[RECORDS SUPPLIED]:
---
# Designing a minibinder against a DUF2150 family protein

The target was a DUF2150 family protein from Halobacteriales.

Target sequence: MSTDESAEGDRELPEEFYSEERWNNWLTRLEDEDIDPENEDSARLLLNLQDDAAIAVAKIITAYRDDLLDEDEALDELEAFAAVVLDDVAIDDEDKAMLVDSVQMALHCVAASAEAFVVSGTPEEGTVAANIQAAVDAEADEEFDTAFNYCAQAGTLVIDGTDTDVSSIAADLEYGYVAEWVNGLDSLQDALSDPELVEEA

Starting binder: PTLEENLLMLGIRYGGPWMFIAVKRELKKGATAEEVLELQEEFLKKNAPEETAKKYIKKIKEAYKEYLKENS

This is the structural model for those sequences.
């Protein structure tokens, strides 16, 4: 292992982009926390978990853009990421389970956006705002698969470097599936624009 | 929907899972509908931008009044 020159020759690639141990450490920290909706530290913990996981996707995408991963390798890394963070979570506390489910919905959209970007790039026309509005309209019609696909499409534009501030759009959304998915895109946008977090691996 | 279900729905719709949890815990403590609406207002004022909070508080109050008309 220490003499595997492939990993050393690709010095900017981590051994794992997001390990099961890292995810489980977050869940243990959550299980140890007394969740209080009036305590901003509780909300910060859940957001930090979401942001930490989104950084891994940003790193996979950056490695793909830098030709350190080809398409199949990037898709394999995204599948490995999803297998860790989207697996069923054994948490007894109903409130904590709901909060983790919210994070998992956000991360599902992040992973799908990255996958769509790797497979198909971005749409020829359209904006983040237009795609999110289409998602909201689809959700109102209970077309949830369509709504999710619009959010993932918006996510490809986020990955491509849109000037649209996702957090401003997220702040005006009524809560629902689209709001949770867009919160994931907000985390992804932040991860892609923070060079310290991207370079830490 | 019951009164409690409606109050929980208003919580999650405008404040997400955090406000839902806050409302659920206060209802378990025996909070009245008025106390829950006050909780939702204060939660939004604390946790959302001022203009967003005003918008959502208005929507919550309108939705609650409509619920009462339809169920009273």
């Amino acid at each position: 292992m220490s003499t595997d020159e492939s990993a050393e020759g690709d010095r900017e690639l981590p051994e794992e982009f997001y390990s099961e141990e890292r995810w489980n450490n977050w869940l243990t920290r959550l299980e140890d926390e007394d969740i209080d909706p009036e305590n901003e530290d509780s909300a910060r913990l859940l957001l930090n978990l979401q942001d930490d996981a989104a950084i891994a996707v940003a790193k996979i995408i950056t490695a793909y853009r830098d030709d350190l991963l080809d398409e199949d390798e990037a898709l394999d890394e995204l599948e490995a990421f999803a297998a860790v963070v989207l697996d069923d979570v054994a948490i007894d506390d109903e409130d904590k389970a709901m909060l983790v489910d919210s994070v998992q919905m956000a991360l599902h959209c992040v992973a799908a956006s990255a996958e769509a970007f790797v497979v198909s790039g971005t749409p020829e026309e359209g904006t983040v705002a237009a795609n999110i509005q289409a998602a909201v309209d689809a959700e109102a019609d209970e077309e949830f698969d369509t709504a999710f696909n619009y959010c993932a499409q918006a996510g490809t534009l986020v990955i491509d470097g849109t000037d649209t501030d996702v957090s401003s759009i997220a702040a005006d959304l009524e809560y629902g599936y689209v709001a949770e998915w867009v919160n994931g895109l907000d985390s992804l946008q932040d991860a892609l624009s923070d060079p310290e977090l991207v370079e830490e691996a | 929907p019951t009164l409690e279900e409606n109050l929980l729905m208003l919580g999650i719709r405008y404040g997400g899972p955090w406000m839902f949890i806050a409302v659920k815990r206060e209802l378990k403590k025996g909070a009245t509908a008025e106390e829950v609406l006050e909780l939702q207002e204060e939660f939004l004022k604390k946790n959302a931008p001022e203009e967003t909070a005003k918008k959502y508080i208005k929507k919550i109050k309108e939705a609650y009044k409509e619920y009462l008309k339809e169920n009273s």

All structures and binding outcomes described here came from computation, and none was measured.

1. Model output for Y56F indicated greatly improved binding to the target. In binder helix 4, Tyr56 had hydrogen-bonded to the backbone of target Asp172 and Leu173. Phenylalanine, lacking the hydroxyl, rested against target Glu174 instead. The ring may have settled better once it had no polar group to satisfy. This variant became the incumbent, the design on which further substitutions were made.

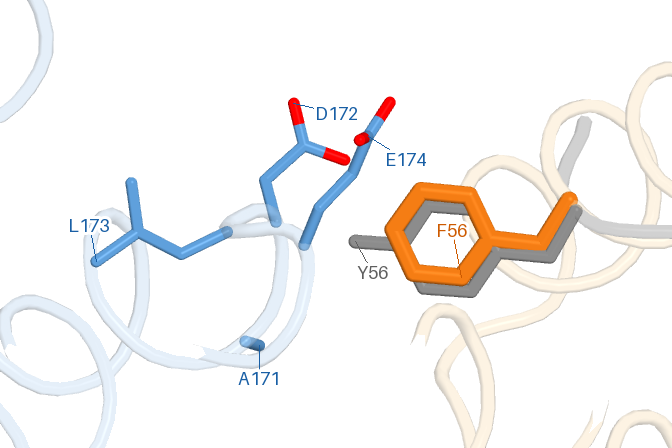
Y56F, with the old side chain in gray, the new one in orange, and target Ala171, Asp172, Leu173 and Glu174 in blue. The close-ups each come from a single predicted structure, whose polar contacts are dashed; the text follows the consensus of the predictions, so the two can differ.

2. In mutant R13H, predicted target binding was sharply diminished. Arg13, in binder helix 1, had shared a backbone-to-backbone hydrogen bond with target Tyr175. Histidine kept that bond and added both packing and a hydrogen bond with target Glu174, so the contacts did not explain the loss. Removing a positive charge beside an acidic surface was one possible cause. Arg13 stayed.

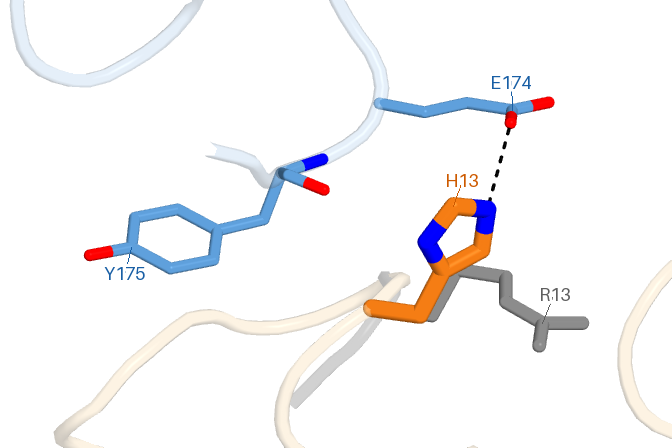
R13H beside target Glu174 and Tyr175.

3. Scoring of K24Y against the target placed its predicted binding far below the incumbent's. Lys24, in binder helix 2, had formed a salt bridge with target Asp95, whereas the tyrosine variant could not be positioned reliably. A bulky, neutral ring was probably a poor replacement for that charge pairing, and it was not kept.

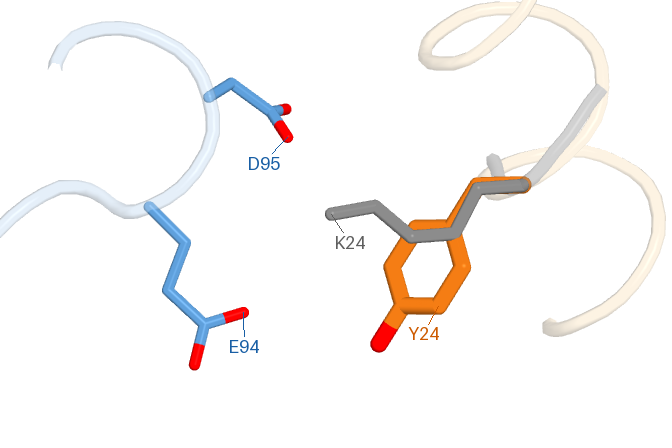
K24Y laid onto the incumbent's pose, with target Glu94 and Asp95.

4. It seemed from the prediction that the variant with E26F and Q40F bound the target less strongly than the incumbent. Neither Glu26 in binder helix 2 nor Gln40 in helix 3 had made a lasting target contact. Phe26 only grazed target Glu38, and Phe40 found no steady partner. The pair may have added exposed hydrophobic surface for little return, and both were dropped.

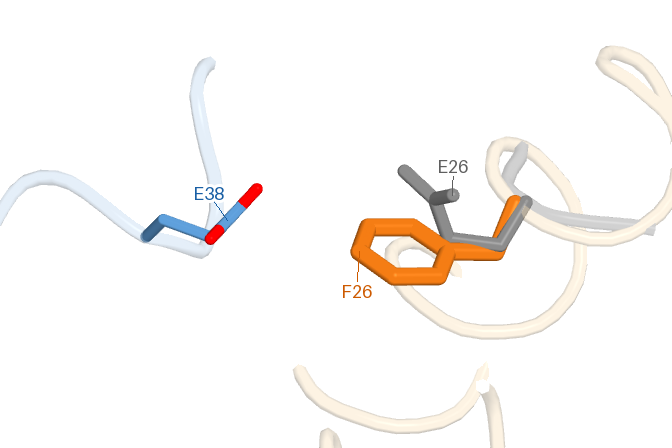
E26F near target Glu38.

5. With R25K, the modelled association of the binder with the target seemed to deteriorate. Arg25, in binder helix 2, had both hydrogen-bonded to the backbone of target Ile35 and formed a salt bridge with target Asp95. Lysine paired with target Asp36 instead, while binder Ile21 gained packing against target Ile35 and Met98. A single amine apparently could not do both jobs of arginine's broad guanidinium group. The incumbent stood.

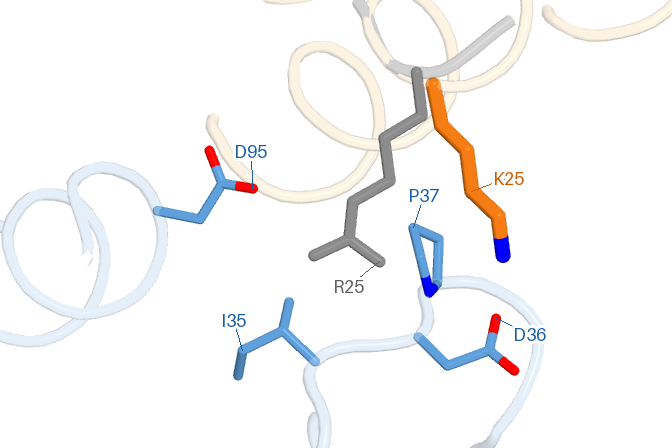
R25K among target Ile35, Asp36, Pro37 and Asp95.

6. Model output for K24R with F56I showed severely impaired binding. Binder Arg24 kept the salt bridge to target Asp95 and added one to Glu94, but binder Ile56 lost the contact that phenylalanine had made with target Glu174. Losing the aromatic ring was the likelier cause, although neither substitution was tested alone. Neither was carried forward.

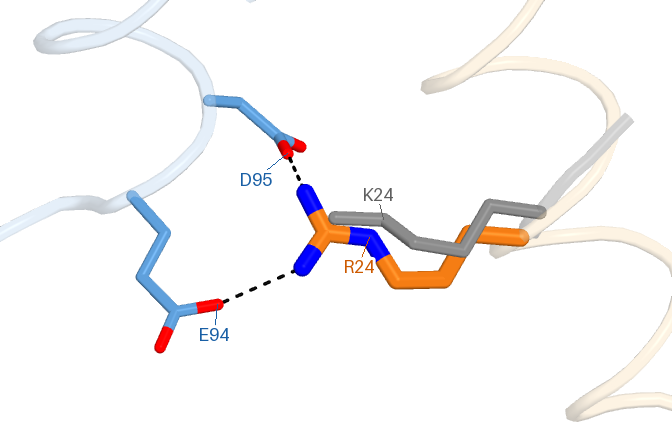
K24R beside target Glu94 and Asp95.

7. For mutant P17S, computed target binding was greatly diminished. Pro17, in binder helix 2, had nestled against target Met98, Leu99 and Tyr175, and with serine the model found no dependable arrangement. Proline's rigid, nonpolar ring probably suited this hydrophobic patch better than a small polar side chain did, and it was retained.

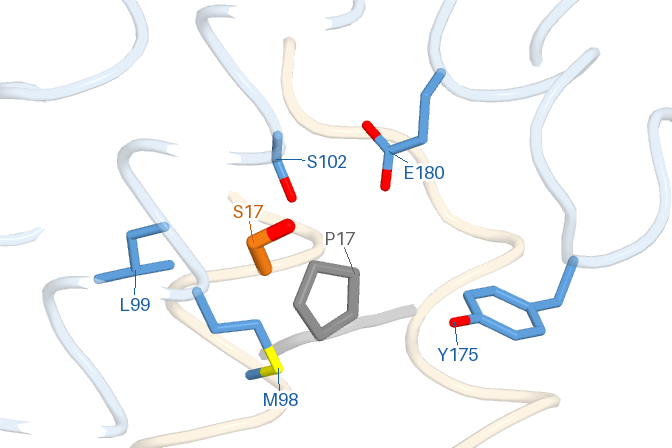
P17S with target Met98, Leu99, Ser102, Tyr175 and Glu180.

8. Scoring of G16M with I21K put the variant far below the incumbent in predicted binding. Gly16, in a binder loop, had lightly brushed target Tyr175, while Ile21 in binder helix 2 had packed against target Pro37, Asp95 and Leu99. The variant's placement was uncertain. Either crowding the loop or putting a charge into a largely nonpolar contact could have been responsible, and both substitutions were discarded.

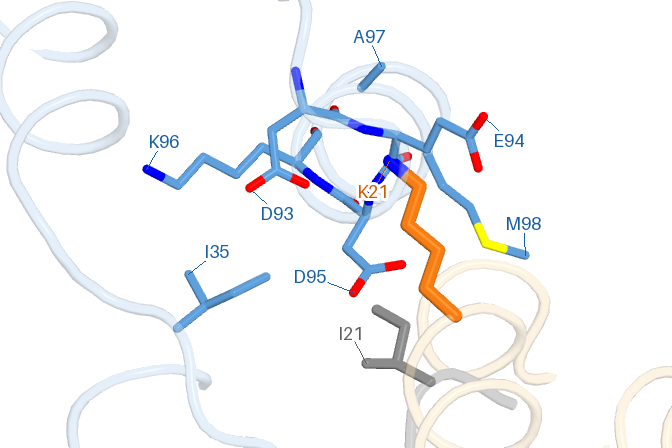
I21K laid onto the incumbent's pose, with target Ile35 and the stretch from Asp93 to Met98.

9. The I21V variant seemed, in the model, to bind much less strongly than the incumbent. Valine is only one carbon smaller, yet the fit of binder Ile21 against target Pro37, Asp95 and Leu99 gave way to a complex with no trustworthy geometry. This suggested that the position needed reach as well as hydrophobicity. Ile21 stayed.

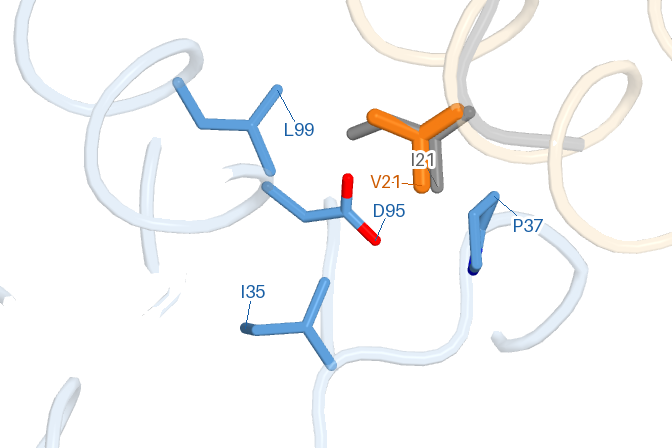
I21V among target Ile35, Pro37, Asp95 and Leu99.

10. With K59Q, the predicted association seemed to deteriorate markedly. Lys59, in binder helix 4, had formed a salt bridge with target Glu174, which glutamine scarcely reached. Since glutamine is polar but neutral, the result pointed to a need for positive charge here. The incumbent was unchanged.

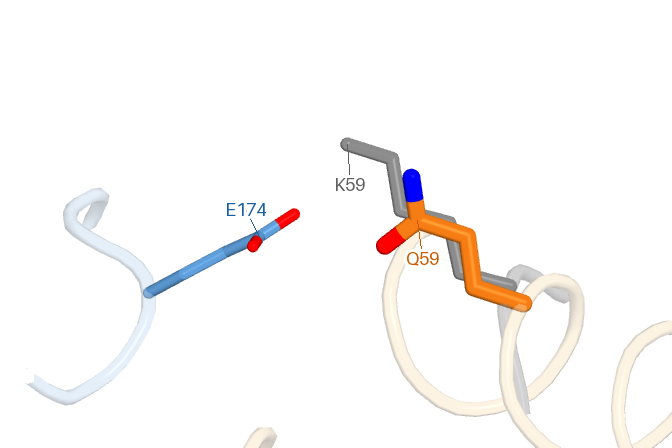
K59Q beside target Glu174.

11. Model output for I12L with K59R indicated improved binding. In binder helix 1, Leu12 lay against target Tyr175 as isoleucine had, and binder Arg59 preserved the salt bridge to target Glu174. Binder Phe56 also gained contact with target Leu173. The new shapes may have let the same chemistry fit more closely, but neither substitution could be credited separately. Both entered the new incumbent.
---
[THE PROBLEM]: All that should appear in the answer is the lines above from the line with "E26F near target Glu38." through the line with "R25K among target", retyped exactly, pictures left out.

[REPLY]:
E26F near target Glu38.

5. With R25K, the modelled association of the binder with the target seemed to deteriorate. Arg25, in binder helix 2, had both hydrogen-bonded to the backbone of target Ile35 and formed a salt bridge with target Asp95. Lysine paired with target Asp36 instead, while binder Ile21 gained packing against target Ile35 and Met98. A single amine apparently could not do both jobs of arginine's broad guanidinium group. The incumbent stood.

R25K among target Ile35, Asp36, Pro37 and Asp95.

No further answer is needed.